General characteristics
- Type: Submersible, diver propulsion vehicle
- Displacement: 17 tons (15.4 tonnes)
- Length: 6.7 meters (22 ft)
- Beam: 1.8 meters (5.9 ft)
- Propulsion: Silver-zinc batteries powering an electric motor and single screw propeller
- Speed: 6 kn (11 km/h) (top speed); 4 kn (7.4 km/h) (cruising speed);
- Range: 15 to 18 nmi (28 to 33 km) with diving team; 36 nmi (67 km) without;
- Endurance: 8 to 12 hours
- Test depth: 6 meters (20 ft)
- Complement: 6 (2 crew, 4 passengers)
- Sensors & processing systems: Doppler Inertial Navigation System, high frequency sonar for obstacle/mine avoidance and navigation, GPS
- Armament: SEAL team personal weapons, limpet mines
- Notes: Specifications are given for Mark 8 SDV

= SEAL Delivery Vehicle =

Manned wet submersible for deploying naval special forces

The SEAL Delivery Vehicle (SDV), also known as Swimmer Delivery Vehicle, is a crewed submersible and a type of swimmer delivery vehicle used to deliver United States Navy SEALs and their equipment for special operations missions. It is operated by SEAL Delivery Vehicle Teams.

The SDV, which has been in continuous service since 1983, is used primarily for covert or clandestine missions to denied access areas (either held by hostile forces or where military activity would draw notice and objection). It is generally deployed from the Dry Deck Shelter on a specially-modified attack or ballistic missile submarines, although it can also be launched from surface ships or land. It has seen combat in the Gulf War, Iraq War, and the US intervention in Somalia.

The SDV was intended to be replaced with the Advanced SEAL Delivery System (ASDS), a larger, dry submersible that is often confused with the SDV. The SDV is flooded, and the swimmers ride exposed to the water, breathing from the vehicle's compressed air supply or using their own SCUBA gear, while the ASDS is dry inside and equipped with a full life support and air conditioning system. The ASDS was canceled in 2009 due to cost overruns and the loss of the prototype in a fire. The Navy currently plans to replace the SDV with the Shallow Water Combat Submersible (SWCS), which will be designated the Mark 11 SDV. The SWCS was expected to enter service in 2019.

==History==
The SDV program dates back to World War II. Initiated by the Office of Strategic Services Maritime Unit (OSS MU).
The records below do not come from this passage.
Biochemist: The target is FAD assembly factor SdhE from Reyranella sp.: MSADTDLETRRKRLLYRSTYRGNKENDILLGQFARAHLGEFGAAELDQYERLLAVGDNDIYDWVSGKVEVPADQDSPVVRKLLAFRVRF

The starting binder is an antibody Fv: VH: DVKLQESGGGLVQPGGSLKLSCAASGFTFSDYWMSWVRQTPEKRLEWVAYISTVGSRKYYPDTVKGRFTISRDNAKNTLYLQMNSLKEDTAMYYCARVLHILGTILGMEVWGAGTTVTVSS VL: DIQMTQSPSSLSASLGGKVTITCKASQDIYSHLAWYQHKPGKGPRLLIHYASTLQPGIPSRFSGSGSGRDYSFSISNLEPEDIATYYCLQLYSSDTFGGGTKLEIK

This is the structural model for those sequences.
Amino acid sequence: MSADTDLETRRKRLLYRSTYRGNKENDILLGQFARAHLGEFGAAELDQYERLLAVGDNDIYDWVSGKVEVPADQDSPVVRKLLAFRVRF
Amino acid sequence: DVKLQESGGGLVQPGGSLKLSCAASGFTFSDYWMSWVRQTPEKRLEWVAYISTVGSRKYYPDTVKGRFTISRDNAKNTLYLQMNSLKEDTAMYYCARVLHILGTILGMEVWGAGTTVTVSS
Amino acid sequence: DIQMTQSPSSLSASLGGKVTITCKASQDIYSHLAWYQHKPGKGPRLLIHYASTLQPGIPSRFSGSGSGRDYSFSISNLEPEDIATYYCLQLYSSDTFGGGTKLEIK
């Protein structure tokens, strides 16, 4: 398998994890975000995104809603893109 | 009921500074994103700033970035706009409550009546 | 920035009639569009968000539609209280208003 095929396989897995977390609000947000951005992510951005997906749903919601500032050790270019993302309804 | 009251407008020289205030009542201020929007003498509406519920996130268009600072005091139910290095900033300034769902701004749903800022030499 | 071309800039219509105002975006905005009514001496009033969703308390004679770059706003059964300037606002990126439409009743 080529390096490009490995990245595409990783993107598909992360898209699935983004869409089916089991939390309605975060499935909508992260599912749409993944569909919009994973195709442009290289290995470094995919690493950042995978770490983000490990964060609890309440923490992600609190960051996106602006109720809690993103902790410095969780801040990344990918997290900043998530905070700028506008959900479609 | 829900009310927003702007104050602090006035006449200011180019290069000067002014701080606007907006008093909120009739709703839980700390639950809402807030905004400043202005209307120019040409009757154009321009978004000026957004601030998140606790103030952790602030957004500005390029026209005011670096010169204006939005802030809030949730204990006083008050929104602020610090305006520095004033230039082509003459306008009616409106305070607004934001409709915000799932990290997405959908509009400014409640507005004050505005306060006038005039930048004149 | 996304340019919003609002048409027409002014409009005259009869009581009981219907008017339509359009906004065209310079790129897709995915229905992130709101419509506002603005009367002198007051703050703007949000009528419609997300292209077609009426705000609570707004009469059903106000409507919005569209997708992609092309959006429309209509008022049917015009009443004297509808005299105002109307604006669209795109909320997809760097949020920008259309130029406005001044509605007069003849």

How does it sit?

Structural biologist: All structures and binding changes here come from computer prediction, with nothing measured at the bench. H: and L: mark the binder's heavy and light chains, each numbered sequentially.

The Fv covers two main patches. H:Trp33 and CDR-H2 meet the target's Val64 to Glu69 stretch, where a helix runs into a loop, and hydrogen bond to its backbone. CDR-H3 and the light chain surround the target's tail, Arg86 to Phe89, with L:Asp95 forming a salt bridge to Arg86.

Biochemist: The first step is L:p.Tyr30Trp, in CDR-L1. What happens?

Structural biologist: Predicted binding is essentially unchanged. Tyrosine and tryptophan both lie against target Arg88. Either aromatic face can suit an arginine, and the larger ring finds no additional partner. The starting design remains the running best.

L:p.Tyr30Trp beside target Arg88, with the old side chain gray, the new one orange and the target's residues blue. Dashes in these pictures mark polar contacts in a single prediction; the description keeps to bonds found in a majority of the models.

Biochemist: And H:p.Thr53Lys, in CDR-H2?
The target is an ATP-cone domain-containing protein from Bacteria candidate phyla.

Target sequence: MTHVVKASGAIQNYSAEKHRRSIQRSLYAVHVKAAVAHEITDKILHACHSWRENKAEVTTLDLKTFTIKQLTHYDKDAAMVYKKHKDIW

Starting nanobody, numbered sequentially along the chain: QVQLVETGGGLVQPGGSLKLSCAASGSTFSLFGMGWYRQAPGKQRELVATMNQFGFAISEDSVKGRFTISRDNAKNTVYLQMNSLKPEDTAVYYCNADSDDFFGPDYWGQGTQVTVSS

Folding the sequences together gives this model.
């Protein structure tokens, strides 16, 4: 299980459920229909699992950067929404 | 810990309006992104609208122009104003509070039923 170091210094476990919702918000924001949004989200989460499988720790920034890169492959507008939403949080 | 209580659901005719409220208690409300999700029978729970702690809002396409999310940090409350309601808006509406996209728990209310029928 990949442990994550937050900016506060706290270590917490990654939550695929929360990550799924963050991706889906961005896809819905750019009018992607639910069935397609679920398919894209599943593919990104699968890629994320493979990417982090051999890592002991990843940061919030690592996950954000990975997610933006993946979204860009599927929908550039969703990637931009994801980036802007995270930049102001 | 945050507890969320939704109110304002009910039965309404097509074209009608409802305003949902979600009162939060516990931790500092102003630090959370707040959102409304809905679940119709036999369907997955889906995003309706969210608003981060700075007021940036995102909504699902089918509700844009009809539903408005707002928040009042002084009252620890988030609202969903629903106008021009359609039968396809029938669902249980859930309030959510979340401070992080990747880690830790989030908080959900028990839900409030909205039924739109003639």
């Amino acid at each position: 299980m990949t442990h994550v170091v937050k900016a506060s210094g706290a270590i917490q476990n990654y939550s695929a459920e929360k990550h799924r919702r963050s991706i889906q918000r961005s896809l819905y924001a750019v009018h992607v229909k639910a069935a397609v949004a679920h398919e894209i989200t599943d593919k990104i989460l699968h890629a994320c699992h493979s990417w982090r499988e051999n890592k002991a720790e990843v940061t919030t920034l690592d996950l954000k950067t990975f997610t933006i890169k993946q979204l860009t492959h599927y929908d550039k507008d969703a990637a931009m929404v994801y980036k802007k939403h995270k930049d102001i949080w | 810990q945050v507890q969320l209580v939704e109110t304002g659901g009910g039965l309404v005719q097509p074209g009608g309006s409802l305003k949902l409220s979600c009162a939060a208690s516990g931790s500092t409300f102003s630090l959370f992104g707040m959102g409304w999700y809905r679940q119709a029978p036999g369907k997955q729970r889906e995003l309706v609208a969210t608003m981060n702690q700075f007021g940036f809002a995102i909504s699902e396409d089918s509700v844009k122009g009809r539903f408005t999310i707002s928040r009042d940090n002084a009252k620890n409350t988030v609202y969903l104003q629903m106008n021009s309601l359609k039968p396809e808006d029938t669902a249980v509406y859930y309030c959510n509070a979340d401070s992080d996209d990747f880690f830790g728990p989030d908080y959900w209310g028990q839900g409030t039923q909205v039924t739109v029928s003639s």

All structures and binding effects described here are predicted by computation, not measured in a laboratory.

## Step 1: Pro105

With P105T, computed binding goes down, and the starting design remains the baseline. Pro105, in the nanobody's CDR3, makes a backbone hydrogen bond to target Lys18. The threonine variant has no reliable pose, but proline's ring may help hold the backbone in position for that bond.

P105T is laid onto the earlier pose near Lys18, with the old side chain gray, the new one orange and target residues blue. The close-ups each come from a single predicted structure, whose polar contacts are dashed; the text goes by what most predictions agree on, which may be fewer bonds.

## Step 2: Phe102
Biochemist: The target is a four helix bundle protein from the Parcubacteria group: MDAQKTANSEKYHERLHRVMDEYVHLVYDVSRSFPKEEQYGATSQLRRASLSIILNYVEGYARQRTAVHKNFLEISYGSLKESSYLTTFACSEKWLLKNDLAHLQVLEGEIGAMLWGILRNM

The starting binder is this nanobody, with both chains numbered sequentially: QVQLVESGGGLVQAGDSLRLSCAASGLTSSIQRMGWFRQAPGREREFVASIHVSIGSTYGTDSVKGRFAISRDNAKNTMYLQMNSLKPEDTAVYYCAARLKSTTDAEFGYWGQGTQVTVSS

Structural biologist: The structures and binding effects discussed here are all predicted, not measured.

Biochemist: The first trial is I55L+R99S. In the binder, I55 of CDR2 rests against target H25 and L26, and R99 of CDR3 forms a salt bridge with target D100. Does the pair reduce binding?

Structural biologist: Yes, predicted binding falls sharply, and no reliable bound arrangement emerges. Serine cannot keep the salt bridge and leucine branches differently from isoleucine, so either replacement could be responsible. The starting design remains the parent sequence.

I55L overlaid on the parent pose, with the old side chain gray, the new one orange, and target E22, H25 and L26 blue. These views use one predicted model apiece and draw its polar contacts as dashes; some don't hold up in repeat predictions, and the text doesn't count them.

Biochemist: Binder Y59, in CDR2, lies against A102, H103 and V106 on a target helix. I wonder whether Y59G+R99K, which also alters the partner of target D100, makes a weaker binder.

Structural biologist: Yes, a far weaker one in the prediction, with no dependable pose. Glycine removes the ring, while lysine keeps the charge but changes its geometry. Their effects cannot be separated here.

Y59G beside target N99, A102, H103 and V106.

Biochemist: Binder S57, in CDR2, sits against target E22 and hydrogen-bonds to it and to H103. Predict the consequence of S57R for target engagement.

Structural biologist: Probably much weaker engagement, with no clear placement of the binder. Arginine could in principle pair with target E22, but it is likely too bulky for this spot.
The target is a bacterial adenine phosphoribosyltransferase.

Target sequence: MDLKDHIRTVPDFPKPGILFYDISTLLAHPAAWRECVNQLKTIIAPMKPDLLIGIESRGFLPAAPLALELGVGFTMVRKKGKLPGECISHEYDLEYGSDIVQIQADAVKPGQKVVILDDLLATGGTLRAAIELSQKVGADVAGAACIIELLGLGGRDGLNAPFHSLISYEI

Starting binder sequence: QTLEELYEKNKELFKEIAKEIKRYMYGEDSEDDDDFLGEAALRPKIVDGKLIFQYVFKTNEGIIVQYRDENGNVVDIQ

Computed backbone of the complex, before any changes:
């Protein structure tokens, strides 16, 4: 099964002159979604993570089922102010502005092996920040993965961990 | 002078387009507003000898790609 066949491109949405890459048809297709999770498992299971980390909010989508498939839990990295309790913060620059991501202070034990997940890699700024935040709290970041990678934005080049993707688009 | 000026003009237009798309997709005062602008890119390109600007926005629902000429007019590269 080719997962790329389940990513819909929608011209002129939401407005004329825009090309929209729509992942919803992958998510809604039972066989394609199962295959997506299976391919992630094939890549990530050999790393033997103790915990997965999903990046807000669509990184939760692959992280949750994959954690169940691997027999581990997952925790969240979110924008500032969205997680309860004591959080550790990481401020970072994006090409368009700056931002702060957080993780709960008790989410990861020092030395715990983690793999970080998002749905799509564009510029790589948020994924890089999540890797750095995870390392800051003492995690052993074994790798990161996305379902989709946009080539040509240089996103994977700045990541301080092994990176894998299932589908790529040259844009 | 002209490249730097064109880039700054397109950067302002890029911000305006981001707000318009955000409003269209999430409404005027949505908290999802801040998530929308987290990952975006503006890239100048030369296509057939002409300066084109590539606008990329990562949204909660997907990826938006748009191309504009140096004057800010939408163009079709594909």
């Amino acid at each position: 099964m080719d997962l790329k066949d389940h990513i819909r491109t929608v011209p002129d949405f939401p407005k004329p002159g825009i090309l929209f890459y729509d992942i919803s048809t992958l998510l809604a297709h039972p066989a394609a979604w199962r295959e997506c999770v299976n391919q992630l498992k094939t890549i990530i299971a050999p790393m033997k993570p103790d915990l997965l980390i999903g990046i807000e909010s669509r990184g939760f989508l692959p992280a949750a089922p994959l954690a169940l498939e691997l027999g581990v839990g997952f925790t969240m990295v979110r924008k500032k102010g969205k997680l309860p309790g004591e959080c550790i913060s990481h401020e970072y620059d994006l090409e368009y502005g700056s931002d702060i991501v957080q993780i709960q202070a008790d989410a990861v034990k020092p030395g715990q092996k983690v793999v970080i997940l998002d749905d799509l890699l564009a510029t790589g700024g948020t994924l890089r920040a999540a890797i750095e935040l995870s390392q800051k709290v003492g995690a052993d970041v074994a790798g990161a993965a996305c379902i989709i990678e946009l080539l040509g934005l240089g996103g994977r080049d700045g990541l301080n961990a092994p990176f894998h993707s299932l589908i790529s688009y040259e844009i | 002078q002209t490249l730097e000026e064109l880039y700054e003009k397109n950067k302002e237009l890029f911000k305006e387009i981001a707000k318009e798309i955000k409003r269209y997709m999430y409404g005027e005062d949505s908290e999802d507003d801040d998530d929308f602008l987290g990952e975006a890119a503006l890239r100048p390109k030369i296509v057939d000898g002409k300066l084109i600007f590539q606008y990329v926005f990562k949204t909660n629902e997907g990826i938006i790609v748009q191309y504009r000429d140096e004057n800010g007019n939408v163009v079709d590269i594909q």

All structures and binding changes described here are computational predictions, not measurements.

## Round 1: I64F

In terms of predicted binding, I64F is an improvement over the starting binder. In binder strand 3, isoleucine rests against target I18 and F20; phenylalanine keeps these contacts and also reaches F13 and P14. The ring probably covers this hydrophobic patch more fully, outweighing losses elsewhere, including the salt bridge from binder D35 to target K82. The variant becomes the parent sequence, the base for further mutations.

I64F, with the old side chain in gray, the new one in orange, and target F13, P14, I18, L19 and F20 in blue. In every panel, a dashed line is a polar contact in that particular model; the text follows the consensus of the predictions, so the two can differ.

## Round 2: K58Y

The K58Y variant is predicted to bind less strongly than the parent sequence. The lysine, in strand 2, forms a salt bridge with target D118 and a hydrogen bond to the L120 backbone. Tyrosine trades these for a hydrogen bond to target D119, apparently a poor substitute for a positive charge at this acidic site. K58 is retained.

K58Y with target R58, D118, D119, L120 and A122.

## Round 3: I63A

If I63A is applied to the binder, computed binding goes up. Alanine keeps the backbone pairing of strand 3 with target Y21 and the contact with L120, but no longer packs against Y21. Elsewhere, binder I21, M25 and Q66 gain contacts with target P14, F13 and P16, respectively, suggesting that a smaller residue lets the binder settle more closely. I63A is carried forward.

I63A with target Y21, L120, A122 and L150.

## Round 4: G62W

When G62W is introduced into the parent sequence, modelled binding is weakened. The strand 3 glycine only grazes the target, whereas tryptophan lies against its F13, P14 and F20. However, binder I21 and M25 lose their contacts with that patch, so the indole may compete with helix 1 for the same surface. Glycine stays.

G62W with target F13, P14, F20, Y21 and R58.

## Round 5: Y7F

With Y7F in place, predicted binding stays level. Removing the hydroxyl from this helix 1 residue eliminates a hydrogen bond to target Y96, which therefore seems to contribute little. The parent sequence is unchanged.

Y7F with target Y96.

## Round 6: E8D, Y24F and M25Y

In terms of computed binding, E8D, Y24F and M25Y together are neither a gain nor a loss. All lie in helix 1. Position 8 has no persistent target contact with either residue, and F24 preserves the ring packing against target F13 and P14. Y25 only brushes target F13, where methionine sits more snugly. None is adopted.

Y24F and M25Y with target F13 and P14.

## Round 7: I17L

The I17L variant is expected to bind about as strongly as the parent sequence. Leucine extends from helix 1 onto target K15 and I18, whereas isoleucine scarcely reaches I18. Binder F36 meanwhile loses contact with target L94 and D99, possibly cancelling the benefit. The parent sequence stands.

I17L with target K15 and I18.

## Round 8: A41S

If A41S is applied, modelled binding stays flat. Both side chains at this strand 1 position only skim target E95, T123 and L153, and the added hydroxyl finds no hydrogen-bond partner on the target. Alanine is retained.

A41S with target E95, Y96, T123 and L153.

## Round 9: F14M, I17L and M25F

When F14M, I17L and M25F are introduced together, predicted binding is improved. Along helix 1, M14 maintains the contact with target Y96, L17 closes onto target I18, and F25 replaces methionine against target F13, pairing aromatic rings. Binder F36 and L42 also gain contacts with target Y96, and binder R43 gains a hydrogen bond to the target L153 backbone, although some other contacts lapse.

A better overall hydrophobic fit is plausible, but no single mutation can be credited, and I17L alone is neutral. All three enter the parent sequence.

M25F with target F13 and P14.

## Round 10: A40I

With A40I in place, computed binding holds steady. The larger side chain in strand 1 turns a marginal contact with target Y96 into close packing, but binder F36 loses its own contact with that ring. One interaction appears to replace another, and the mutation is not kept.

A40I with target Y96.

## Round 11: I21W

A "submersible canoe" was invented by the Italians during World War I. The idea was successfully applied by the Italian Navy (Regia Marina) also early in World War II. The official Italian name for their craft was Siluro a Lenta Corsa (SLC or "Slow-running torpedo"). The vehicle was then copied by the British when they discovered the Italian operations and called it the "Sleeping Beauty" or Motorised Submersible Canoe. It was employed by OSS MU during extensive training and exercises, but was never actually deployed for combat operations.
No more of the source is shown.